The surgical repair of articular cartilage remains an ongoing challenge in orthopedics. Tissue engineering is a promising approach to treat cartilage defects; however, scaffolds must (i) possess the requisite material properties to support neocartilage formation, (ii) exhibit sufficient mechanical integrity for handling during implantation, and (iii) be reliably fixed within cartilage defects during surgery. In this study, we demonstrate the reinforcement of soft norbornene-modified hyaluronic acid (NorHA) hydrogels via the melt electrowriting (MEW) of polycaprolactone to fabricate composite scaffolds that support encapsulated porcine mesenchymal stromal cell (pMSC, three donors) chondrogenesis and cartilage formation and exhibit mechanical properties suitable for handling during implantation. Thereafter, acellular MEW-NorHA composites or MEW-NorHA composites with encapsulated pMSCs and precultured for 28 days were implanted in full-thickness cartilage defects in porcine knees using either bioresorbable pins or fibrin glue to assess surgical fixation methods. Fixation of composites with either biodegradable pins or fibrin glue ensured implant retention in most cases (80%); however, defects treated with pinned composites exhibited more subchondral bone remodeling and inferior cartilage repair, as evidenced by micro-computed tomography (micro-CT) and safranin O/fast green staining, respectively, when compared to defects treated with glued composites. Interestingly, no differences in repair tissue were observed between acellular and cellularized implants. Additional work is required to assess the full potential of these scaffolds for cartilage repair. However, these results suggest that future approaches for cartilage repair with MEW-reinforced hydrogels should be carefully evaluated with regard to their fixation approach for construct retention and surrounding cartilage tissue damage.

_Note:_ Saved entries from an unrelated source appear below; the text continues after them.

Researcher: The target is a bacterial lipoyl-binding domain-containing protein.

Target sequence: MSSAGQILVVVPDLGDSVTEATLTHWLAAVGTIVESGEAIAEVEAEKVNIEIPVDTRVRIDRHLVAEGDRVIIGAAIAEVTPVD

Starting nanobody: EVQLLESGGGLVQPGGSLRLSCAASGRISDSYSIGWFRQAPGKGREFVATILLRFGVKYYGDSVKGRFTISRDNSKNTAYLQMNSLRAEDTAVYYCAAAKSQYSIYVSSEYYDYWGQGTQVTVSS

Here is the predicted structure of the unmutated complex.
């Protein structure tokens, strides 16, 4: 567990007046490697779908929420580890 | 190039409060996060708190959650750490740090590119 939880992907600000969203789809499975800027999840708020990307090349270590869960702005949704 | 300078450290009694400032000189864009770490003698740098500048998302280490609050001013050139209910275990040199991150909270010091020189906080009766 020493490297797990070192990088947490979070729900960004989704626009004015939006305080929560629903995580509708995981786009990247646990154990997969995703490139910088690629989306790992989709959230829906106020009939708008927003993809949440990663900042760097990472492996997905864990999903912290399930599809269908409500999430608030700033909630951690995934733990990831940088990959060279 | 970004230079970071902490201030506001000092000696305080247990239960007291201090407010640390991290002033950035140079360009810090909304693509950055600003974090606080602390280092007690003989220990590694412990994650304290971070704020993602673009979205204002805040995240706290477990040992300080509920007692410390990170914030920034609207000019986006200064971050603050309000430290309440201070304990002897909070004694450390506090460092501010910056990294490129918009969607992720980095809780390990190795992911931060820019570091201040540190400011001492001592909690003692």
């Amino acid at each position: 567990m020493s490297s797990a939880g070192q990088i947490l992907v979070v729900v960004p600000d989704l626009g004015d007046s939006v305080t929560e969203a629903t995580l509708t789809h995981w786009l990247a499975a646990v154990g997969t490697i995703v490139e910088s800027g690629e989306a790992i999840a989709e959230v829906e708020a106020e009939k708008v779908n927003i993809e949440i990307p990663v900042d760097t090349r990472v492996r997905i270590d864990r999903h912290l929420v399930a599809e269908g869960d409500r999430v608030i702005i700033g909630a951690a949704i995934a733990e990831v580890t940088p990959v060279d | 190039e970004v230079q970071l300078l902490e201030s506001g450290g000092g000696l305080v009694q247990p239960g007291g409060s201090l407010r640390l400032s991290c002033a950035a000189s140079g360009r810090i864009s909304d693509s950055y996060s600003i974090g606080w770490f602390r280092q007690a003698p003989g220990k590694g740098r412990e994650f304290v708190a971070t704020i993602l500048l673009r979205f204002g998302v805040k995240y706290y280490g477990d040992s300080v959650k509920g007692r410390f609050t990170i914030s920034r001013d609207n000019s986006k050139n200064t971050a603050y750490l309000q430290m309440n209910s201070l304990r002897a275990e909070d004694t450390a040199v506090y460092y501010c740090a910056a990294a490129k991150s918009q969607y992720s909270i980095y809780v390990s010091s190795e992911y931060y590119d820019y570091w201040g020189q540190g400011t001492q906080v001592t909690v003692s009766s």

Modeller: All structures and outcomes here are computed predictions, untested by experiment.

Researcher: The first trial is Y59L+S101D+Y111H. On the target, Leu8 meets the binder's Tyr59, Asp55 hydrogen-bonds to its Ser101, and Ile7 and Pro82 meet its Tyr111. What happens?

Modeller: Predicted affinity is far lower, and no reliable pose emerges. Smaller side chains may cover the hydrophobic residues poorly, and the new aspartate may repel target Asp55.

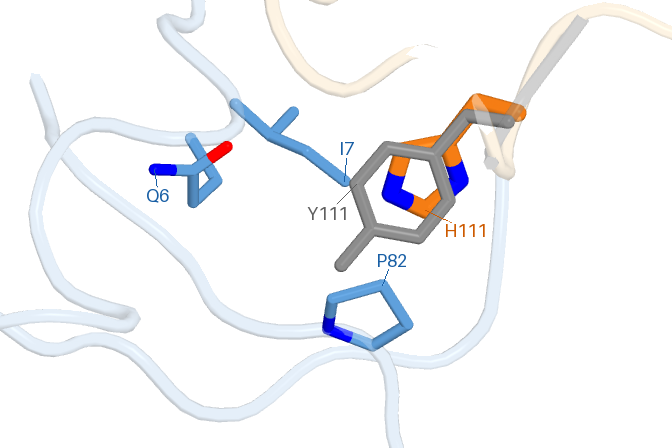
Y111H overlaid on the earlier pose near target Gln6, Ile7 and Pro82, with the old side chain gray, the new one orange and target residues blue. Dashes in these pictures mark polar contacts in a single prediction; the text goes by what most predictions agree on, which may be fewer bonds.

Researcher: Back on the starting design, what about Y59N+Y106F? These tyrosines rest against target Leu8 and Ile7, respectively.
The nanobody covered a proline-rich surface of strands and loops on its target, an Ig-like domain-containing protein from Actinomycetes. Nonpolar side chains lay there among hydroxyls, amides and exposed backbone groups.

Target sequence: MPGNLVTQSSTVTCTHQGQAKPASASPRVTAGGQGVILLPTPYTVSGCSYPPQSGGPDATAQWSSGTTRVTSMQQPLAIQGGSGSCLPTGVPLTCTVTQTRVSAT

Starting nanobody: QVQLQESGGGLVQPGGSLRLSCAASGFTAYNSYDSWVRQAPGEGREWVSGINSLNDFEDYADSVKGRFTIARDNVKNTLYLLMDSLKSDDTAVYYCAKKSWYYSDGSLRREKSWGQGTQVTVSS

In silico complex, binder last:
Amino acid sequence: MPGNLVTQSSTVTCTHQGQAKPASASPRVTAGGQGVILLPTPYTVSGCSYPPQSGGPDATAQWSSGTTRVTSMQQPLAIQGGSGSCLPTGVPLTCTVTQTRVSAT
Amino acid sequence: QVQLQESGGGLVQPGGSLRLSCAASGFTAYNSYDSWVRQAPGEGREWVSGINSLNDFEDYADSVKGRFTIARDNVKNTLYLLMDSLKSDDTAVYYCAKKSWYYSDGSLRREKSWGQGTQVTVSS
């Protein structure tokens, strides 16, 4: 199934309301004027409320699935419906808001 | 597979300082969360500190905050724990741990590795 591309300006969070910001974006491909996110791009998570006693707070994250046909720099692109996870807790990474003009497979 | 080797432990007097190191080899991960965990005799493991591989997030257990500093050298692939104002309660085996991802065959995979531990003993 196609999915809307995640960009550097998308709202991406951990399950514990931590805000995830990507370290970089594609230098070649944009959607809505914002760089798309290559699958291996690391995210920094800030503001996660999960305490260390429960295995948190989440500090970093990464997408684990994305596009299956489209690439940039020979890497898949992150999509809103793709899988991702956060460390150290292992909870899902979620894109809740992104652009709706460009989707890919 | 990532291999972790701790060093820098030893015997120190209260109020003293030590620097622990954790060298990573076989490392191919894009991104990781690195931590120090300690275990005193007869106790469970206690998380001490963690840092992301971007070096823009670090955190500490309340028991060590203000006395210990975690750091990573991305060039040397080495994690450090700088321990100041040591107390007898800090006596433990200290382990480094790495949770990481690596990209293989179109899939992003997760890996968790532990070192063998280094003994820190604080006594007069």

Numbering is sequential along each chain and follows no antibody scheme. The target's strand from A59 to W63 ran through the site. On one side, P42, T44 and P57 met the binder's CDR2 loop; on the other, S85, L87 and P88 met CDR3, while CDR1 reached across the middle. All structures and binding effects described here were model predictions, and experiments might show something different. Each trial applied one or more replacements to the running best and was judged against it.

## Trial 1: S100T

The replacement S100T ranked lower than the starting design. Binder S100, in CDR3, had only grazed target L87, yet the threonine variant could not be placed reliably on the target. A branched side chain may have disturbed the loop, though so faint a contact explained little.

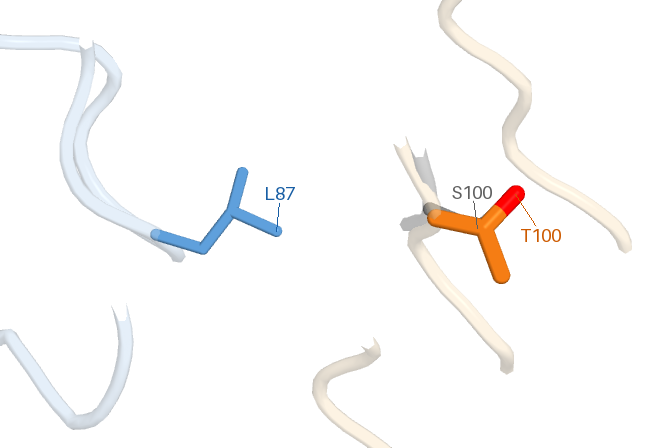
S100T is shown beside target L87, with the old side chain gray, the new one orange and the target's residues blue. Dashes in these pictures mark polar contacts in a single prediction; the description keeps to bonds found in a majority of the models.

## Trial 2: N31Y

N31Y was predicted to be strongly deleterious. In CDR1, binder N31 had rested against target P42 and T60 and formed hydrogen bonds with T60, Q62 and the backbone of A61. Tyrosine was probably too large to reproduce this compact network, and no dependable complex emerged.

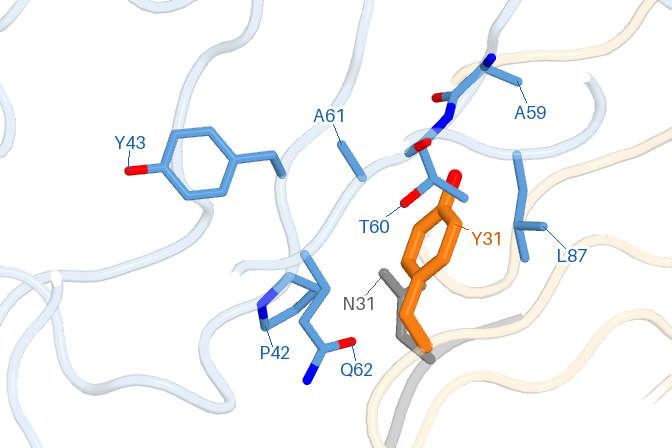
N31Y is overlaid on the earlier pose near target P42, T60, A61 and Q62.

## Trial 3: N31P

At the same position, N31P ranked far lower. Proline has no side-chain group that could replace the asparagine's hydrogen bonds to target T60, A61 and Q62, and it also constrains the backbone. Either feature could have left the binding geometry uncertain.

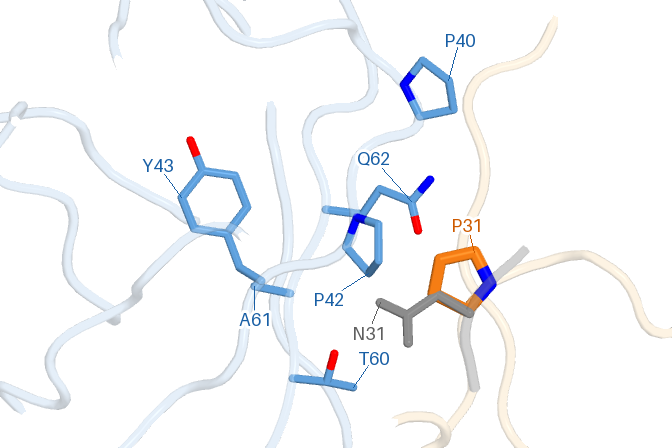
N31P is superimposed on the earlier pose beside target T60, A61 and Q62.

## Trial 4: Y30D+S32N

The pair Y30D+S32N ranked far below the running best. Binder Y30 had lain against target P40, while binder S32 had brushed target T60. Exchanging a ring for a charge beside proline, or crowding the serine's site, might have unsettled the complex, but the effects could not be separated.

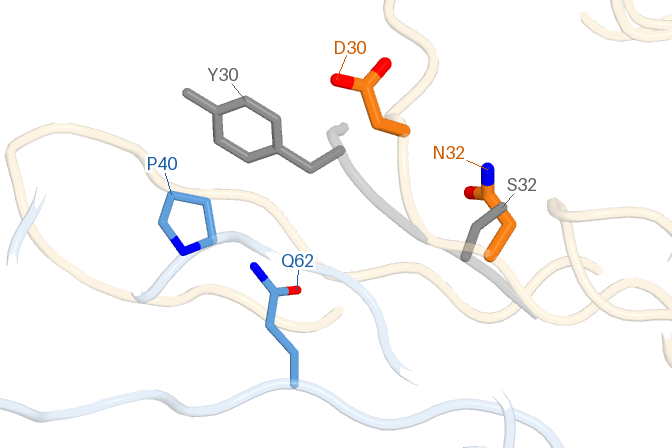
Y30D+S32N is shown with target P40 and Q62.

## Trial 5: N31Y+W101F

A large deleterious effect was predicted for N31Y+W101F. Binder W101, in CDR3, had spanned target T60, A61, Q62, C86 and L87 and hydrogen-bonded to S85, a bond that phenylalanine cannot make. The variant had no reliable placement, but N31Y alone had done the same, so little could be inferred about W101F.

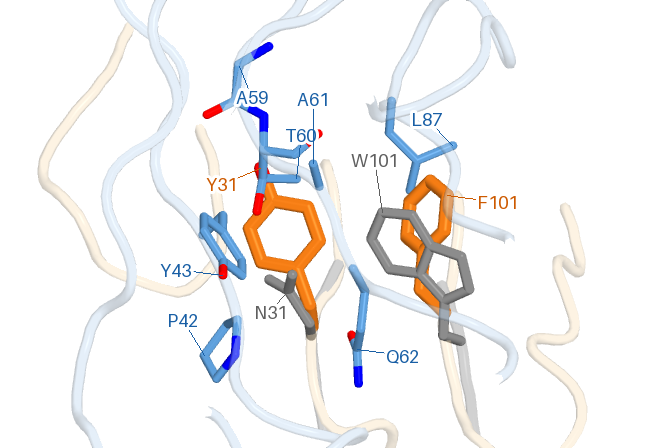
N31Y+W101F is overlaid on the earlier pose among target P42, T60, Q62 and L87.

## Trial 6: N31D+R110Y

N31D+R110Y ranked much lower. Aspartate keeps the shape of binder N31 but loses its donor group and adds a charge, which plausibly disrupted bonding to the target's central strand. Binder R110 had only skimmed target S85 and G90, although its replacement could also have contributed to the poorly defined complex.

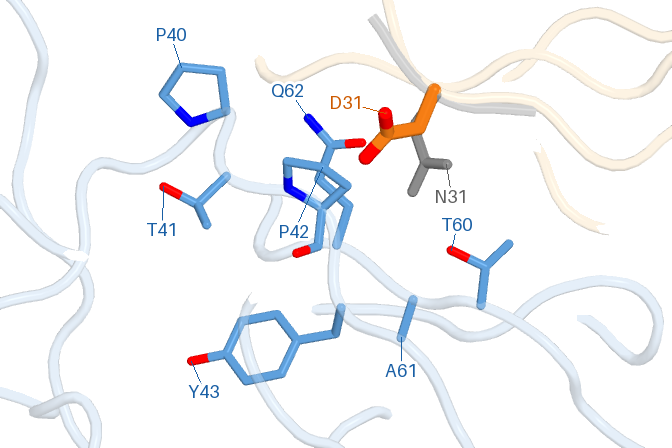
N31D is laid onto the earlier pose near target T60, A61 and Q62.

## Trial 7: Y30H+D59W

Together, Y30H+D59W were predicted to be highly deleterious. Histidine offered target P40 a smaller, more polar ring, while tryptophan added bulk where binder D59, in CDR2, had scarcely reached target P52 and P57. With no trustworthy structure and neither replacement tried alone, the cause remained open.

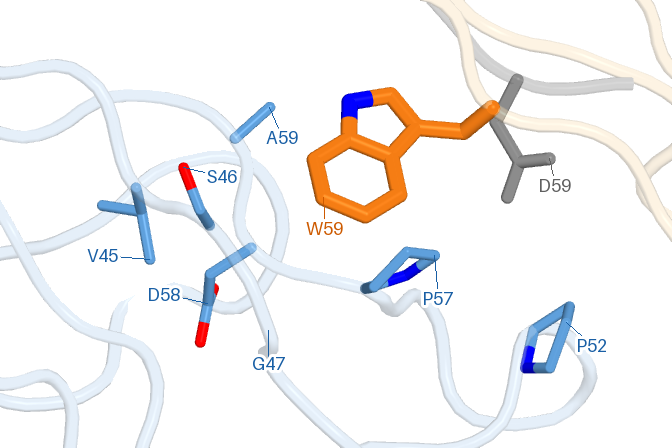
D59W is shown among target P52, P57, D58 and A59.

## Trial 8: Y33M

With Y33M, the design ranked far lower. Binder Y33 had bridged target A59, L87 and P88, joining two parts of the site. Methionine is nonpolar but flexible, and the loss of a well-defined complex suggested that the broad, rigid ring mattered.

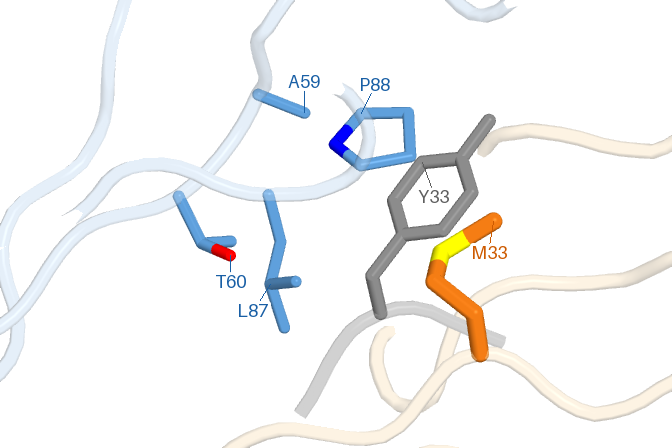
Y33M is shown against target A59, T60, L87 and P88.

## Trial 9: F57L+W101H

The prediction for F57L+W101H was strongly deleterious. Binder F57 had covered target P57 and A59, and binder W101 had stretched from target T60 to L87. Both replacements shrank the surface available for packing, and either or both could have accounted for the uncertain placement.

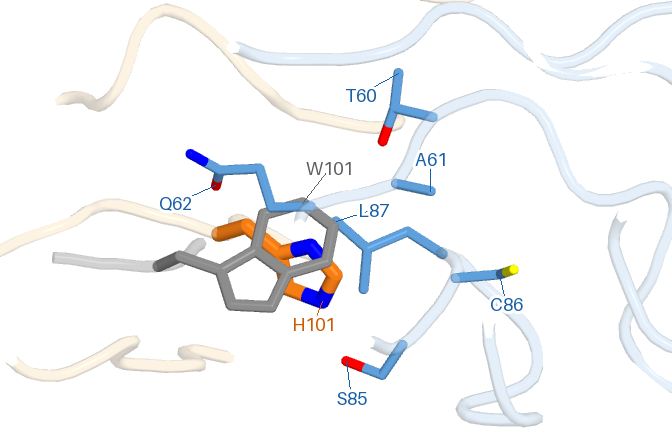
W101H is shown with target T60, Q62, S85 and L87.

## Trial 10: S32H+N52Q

关节软骨的手术修复仍是骨科领域持续面临的一项挑战。组织工程是治疗软骨缺损的一种很有前景的方法;然而,支架必须(i)具备支持新软骨形成所需的材料特性,(ii)在植入过程中具备足够的机械完整性以便操作,以及(iii)在手术过程中能可靠地固定在软骨缺损处。在本研究中,我们通过聚己内酯的熔体电写(MEW)来增强软质降冰片烯修饰的透明质酸(NorHA)水凝胶,以制备复合支架,该复合支架能支持封装的猪间充质基质细胞(pMSC,来自三个供体)的软骨形成和软骨生成,并展现出适合植入操作的机械性能。此后,使用可生物吸收的销钉或纤维蛋白胶,将脱细胞的MEW-NorHA复合材料或封装有pMSC并预培养28天的MEW-NorHA复合材料植入猪膝关节的全层软骨缺损处,以评估手术固定方法。在大多数情况下(80%),使用可生物降解销钉或纤维蛋白胶固定复合材料可确保植入物留存;然而,与使用胶合复合材料治疗的缺损相比,分别通过微型计算机断层扫描(micro-CT)和番红O/固绿染色证明,用销钉固定复合材料治疗的缺损表现出更多的软骨下骨重塑和较差的软骨修复效果。有趣的是,在脱细胞植入物和细胞化植入物之间未观察到修复组织的差异。评估这些支架用于软骨修复的全部潜力还需要开展更多工作。然而,这些结果表明,未来使用MEW增强水凝胶进行软骨修复的方法,应就其用于构建物留存和周围软骨组织损伤的固定方法进行仔细评估。